For many years, the Committee has been making comments on the importance of clear recognition being given in the legislation to the right to organise and to collective bargaining of workers in public bodies and autonomous enterprises producing goods or supplying services for the public, and of recognising expressly the right of public servants to associate not only for cultural and social purposes (section 31 of Act No. 200) but also for the purposes of furthering and defending their occupational and economic interests. The Committee has also emphasised the need to repeal section 36 of Act No. 200, which prohibits public servants from adopting collective resolutions against the measures taken by the competent authorities.

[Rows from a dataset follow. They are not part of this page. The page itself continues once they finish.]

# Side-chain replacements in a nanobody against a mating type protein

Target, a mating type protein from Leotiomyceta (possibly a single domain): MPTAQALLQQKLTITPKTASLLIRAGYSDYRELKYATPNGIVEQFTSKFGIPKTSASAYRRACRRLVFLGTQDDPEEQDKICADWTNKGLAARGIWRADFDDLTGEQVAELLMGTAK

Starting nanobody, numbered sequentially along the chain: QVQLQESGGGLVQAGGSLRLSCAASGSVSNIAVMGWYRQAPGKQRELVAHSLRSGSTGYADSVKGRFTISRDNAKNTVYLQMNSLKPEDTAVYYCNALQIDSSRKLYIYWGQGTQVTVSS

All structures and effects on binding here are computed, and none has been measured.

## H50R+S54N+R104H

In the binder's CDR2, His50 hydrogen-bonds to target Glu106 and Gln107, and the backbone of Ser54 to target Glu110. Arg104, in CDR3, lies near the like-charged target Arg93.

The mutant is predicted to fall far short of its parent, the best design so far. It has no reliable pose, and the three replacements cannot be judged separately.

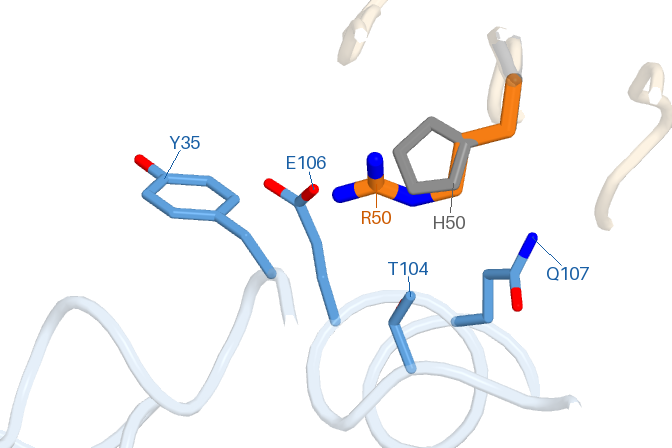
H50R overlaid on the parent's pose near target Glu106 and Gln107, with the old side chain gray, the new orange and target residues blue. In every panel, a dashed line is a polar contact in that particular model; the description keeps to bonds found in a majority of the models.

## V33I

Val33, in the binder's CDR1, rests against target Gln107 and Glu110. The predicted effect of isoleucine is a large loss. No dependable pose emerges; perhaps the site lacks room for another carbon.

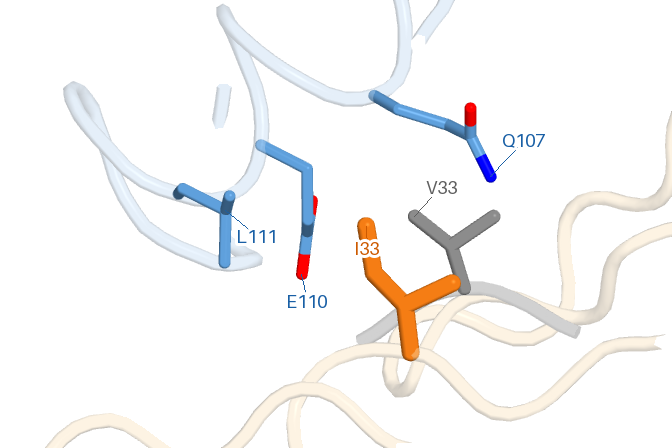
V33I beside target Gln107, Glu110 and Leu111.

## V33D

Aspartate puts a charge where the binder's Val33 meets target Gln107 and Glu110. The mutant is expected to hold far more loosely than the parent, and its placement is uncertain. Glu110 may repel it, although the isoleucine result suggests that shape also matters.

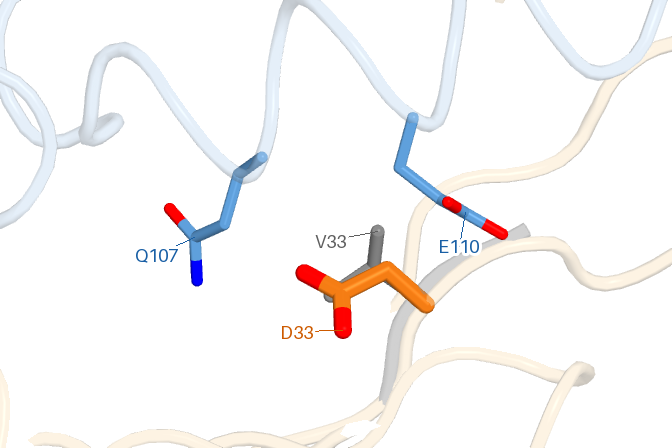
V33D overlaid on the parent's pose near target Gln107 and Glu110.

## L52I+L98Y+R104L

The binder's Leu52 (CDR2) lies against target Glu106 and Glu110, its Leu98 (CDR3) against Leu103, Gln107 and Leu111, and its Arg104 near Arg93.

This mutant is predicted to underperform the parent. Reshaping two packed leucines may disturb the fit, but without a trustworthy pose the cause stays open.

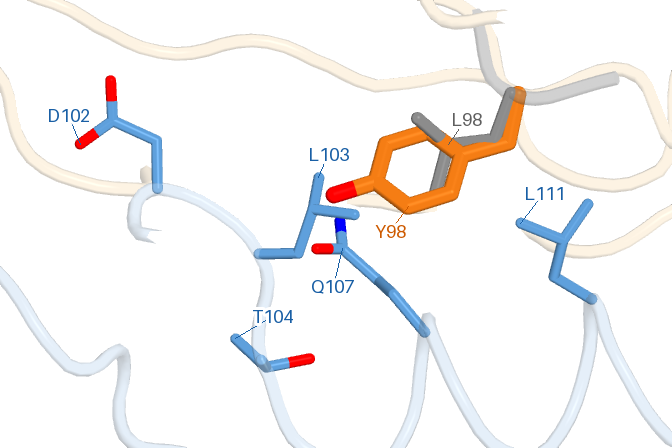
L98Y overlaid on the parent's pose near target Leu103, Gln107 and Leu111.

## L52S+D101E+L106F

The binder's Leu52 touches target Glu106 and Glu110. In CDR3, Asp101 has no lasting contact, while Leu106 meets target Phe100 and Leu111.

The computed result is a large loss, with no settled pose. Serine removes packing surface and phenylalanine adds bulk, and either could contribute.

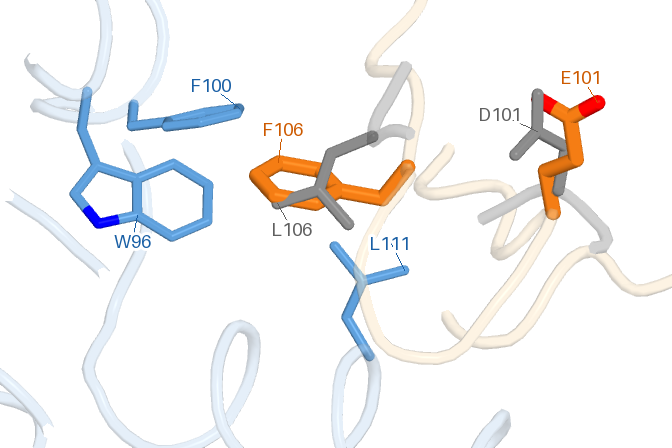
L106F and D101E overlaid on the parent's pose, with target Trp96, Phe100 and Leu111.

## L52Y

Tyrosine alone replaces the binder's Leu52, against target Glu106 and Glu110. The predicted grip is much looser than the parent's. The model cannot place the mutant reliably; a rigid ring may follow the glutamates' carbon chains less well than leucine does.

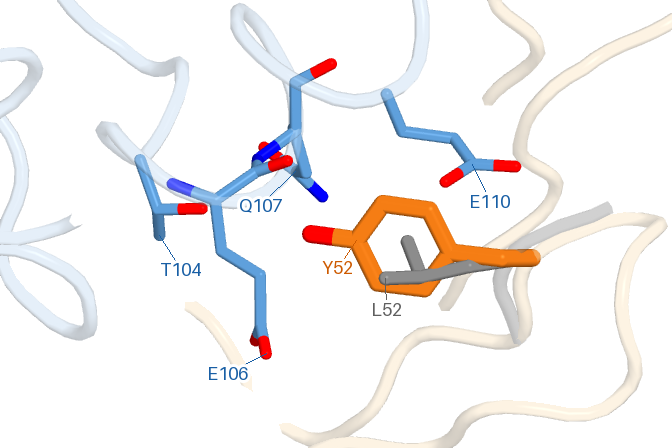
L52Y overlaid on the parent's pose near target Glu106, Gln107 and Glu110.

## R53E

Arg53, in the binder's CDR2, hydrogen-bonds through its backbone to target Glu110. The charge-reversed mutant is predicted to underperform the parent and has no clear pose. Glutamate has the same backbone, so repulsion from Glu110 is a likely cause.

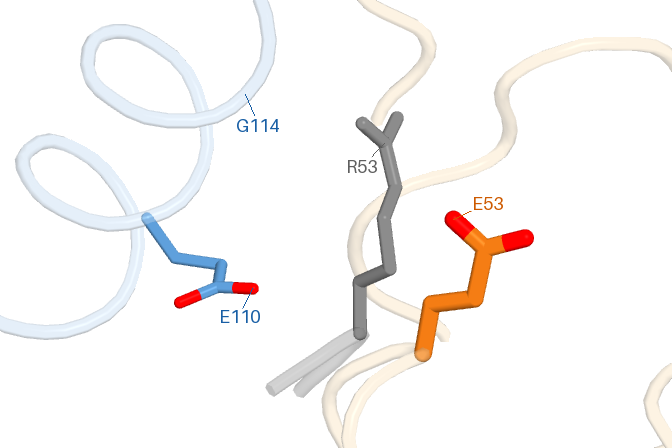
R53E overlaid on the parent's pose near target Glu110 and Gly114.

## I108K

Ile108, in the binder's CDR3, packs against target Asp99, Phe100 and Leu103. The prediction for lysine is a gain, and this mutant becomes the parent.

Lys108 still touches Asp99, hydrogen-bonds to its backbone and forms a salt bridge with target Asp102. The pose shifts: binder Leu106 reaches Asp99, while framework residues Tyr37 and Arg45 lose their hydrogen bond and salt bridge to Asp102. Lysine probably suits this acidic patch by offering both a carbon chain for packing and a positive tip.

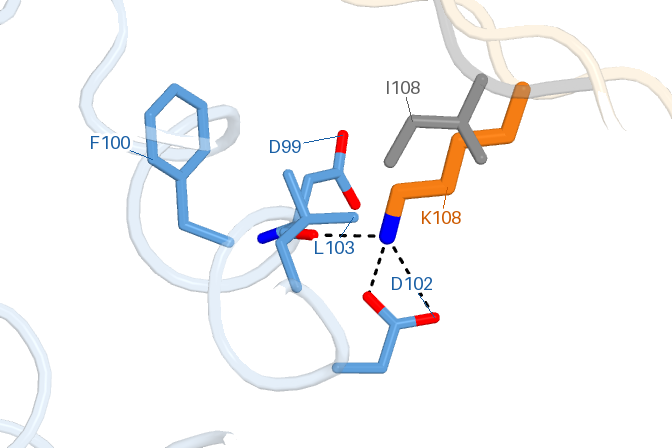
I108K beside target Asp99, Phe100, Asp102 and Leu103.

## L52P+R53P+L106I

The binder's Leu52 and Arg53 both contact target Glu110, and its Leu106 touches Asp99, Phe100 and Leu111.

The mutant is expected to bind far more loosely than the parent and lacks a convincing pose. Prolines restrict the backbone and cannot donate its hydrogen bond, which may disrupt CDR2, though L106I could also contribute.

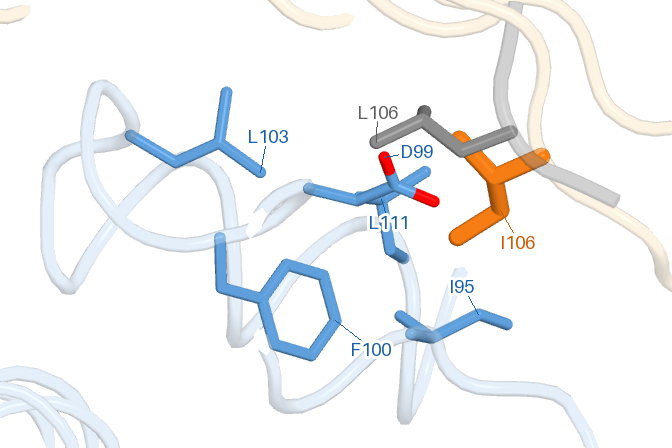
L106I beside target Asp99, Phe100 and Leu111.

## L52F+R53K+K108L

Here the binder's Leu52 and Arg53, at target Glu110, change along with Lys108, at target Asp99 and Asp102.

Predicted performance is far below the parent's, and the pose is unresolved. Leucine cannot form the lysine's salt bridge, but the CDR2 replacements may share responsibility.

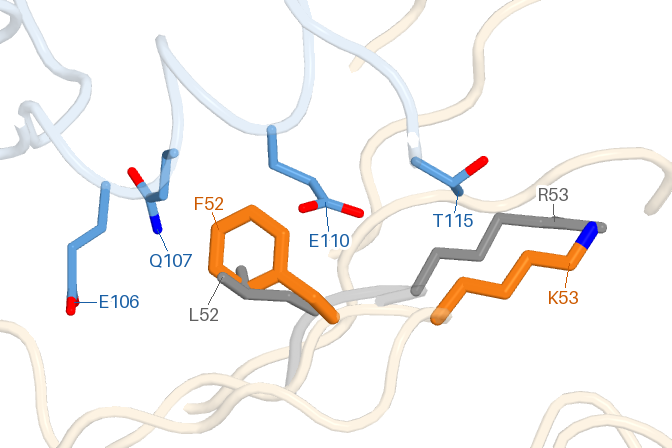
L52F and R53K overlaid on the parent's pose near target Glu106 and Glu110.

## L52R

The Committee wishes to refer in this connection to the conclusions of the Committee on Freedom of Association in its 259th and 275th Reports, in its examination of Case No. 1341 (Paraguay) in its November 1988 and November 1990 meetings, in which it requested the Government to amend Act No. 200 regarding the public service (sections 31 and 36) so as to include specific legal provisions on the right to organise of public employees and to introduce machinery for the settlement of collective disputes in the public service in which the persons concerned will have confidence. Furthermore, the Committee on Freedom of Association requested the Government to adopt specific provisions, by introducing adequate conciliation and arbitration procedures, to compensate for the fact that doctors and nurses have no right to strike.
The Committee also wishes to recall that it made comments on sections 353 (the requirement of three-quarters of the members to call a strike) and 360 (services in which strikes are prohibited, despite the fact that not all of these services affect the life, personal safety and health of the population, in particular transport, basic commodities, fuel for transport and banks) of the Labour Code, and sections 284 (submission of collective disputes to compulsory arbitration) and 291 (dismissal of the workers who have ceased work during the procedure) of the Code of Labour Procedure, as well as section 285 of the Labour Code (prohibition on trade unions from receiving subsidies or economic assistance from foreign or international organisations).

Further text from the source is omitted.